QAHandler · CoT span extraction
CoT-trained models emit "…reasoning…Therefore: Paris." The handler scans for
end-of-reasoning markers (Final answer:, Answer:,
Therefore:, The answer is …) and scores the extracted
span. Without this, SQuAD F1 against a one-word reference reports near-zero on
predictions that are correct. The handler annotates each prediction with
answer_span + span_marker so the UI shows what got
extracted, not just the score.
Seq2SeqHandler
Sub-task-aware. Translation: BLEU + chrF (via sacrebleu). Summarization:
ROUGE-1 / ROUGE-2 / ROUGE-L. Paraphrase: both. Plus a length_ratio on
every sub-task so you can spot over- or under-generation independent of content
quality. Legacy exact_match / f1 aliases keep gate
policies working without a pack migration.

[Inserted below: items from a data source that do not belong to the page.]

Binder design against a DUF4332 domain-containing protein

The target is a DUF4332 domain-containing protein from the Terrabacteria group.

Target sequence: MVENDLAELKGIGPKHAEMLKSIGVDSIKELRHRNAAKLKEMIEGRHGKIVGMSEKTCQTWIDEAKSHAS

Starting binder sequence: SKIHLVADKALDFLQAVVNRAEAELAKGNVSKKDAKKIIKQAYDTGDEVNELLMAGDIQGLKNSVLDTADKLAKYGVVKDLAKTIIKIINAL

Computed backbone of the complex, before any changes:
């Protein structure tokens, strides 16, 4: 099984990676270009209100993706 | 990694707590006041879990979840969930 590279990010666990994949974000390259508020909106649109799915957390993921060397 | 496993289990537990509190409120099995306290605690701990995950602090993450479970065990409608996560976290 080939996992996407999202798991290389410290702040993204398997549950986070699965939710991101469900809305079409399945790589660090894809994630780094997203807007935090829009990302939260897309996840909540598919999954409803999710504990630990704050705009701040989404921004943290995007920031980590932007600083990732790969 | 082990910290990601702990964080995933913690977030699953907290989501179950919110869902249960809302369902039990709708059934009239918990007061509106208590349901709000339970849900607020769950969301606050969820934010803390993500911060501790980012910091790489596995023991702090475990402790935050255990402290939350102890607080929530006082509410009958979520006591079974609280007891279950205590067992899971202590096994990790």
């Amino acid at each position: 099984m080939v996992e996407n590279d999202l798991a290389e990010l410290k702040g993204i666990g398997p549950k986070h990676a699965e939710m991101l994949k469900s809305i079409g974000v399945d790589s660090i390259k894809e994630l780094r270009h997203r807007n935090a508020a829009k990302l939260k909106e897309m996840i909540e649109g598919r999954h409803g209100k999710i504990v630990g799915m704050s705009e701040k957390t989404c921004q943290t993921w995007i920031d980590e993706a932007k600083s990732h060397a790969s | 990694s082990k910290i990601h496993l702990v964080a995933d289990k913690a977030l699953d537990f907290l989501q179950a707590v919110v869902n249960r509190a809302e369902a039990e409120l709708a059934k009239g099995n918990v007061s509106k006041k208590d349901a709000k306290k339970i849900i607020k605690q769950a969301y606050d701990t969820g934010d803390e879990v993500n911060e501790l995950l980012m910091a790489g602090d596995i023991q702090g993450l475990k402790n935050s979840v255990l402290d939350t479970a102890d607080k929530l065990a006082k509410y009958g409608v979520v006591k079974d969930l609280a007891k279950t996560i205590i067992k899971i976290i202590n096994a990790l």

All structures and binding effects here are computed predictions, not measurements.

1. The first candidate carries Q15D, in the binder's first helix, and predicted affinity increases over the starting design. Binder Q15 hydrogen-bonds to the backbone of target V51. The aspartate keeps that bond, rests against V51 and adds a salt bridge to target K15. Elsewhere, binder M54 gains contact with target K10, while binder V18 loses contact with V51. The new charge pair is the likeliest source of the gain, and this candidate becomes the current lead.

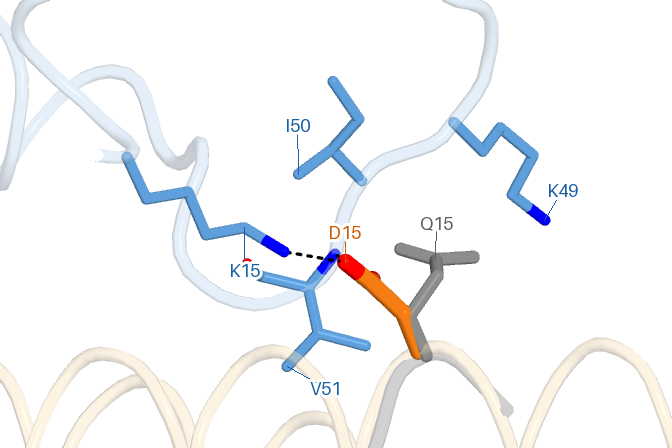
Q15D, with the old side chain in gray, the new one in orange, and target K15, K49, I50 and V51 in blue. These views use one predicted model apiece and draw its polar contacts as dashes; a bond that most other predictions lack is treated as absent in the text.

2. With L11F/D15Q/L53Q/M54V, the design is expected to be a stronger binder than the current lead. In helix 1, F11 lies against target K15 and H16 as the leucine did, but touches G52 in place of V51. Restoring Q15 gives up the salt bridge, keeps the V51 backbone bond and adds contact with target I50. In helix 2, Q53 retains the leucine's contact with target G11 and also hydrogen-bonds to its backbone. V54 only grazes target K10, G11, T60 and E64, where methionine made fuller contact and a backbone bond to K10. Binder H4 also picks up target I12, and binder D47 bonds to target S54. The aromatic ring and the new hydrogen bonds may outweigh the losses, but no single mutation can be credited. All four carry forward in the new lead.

VisionLanguage / AudioTranscript / SafetyHandler
Captioning + VQA get CIDEr / METEOR / SPICE; speech-to-text gets WER / CER; safety gets refusal pass-rate against an injection-prompt suite. Each is a small file (~200 lines) but the modular handler boundary lets us extend without touching the eval runner.
Adding a new handler is one file
The registry pattern keeps the surface small:
class MyHandler:
profile_id: str = "my_task"
def build_prompts(self, rows, ctx): ...
def score(self, predictions, ctx): ...
register_handler("my_task", MyHandler)
Pick a stable profile id, implement the two methods, register at import time. Set
the prepared manifest's task_profile to your id and the dispatcher picks
it up. No edits to the eval runner, no edits to the gate engine.
The bug stayed fixed
After we shipped the span-set handler, the PII model's eval F1 went from 0.04 to 0.91 — matching what the spot-checks had been suggesting all along. The model didn't change. The metric did.
The general lesson: every time you find yourself reaching for a "weighted average" metric across heterogeneous tasks, you're probably about to invent the next "F1 decimated by hallucinated address" bug. The fix is structural separation, not a smarter average.